Records excerpted from a collection:
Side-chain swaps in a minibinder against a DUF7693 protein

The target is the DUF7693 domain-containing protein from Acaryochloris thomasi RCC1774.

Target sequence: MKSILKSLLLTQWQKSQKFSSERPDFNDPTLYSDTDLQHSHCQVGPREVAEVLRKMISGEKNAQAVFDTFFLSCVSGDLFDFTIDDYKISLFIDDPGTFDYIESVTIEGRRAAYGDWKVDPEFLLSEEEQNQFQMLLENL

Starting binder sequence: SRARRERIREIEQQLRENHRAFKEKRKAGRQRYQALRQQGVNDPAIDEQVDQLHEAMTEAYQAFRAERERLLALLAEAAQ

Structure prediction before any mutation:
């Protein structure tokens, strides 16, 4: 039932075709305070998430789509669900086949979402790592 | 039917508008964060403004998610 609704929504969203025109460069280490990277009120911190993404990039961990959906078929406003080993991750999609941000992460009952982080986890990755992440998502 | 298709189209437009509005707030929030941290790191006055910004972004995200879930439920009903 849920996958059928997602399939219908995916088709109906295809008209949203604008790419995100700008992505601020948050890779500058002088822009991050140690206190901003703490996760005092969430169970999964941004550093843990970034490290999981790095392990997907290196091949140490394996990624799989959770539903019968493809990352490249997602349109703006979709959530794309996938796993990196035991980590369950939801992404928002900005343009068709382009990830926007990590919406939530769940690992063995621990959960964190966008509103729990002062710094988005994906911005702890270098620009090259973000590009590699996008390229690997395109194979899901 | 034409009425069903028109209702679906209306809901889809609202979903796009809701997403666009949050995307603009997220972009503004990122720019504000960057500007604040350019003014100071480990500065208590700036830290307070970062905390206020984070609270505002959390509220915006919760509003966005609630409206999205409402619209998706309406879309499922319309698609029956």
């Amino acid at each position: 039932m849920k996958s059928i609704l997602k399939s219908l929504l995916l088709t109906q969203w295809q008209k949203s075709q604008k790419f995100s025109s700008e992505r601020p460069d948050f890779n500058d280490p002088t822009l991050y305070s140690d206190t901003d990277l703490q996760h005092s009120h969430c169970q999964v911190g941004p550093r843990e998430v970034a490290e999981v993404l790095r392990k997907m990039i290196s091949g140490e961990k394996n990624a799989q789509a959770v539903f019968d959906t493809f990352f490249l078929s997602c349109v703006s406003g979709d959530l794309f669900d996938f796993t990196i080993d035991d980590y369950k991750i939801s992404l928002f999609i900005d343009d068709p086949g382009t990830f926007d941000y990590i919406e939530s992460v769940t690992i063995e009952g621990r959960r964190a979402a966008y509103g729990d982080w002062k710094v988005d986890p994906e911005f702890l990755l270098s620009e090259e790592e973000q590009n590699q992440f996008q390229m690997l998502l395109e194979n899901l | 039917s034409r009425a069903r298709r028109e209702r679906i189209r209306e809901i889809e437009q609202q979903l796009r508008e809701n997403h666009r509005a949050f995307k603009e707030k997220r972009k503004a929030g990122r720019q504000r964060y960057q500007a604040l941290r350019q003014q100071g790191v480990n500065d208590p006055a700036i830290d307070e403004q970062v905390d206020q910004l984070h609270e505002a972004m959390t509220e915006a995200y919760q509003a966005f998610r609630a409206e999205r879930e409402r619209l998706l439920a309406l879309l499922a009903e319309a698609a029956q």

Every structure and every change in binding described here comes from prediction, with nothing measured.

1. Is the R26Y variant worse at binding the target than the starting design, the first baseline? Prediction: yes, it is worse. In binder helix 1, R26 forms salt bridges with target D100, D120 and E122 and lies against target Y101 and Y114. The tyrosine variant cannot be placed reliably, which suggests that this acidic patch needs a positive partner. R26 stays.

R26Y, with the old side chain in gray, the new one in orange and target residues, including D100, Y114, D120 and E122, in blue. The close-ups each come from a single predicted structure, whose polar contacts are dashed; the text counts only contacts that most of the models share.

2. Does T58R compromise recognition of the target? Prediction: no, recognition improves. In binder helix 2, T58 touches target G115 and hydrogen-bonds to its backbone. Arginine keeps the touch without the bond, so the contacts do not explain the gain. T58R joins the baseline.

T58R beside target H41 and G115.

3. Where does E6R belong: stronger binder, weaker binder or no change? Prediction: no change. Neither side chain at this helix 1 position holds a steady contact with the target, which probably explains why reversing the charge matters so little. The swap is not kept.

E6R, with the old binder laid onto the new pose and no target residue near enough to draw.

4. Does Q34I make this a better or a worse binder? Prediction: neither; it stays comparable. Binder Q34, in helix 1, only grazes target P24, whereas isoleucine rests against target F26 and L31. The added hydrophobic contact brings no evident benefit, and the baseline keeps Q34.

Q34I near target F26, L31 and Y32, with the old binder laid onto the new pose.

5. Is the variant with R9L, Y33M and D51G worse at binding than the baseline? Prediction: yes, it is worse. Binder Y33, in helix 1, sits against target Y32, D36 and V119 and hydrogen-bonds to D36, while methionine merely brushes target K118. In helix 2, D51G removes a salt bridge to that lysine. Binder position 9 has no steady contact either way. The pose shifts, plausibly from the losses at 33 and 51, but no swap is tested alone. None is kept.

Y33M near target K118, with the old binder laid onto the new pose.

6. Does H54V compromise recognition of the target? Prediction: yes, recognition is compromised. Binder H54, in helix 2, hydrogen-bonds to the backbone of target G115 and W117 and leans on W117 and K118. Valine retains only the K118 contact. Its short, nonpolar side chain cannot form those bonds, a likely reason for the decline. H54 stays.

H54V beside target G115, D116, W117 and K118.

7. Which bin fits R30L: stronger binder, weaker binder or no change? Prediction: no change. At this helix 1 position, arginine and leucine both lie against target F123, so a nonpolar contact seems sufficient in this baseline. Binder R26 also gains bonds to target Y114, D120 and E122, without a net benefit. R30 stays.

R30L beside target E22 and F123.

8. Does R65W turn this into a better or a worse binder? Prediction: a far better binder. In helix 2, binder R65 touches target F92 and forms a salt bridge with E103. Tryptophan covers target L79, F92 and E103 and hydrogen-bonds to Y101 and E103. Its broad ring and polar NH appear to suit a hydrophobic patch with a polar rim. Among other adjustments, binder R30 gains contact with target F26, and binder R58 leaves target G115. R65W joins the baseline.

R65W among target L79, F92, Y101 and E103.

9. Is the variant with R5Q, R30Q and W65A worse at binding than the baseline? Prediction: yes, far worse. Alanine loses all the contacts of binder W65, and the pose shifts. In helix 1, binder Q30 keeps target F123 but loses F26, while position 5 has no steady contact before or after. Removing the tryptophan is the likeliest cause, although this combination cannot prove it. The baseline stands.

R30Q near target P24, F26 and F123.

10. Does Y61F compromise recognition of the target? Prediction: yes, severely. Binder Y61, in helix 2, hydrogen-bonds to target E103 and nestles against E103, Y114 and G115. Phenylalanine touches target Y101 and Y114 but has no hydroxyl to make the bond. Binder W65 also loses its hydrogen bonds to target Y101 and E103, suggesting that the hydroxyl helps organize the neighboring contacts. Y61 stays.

**Exercise description:**
Here the job is to transcribe the lines from the first line of the data through the line containing "structure tokens, strides", inclusive, exactly and with nothing else.

**Solution below:**
Side-chain swaps in a minibinder against a DUF7693 protein

The target is the DUF7693 domain-containing protein from Acaryochloris thomasi RCC1774.

Target sequence: MKSILKSLLLTQWQKSQKFSSERPDFNDPTLYSDTDLQHSHCQVGPREVAEVLRKMISGEKNAQAVFDTFFLSCVSGDLFDFTIDDYKISLFIDDPGTFDYIESVTIEGRRAAYGDWKVDPEFLLSEEEQNQFQMLLENL

Starting binder sequence: SRARRERIREIEQQLRENHRAFKEKRKAGRQRYQALRQQGVNDPAIDEQVDQLHEAMTEAYQAFRAERERLLALLAEAAQ

Structure prediction before any mutation:
């Protein structure tokens, strides 16, 4: 039932075709305070998430789509669900086949979402790592 | 039917508008964060403004998610 609704929504969203025109460069280490990277009120911190993404990039961990959906078929406003080993991750999609941000992460009952982080986890990755992440998502 | 298709189209437009509005707030929030941290790191006055910004972004995200879930439920009903 849920996958059928997602399939219908995916088709109906295809008209949203604008790419995100700008992505601020948050890779500058002088822009991050140690206190901003703490996760005092969430169970999964941004550093843990970034490290999981790095392990997907290196091949140490394996990624799989959770539903019968493809990352490249997602349109703006979709959530794309996938796993990196035991980590369950939801992404928002900005343009068709382009990830926007990590919406939530769940690992063995621990959960964190966008509103729990002062710094988005994906911005702890270098620009090259973000590009590699996008390229690997395109194979899901 | 034409009425069903028109209702679906209306809901889809609202979903796009809701997403666009949050995307603009997220972009503004990122720019504000960057500007604040350019003014100071480990500065208590700036830290307070970062905390206020984070609270505002959390509220915006919760509003966005609630409206999205409402619209998706309406879309499922319309698609029956």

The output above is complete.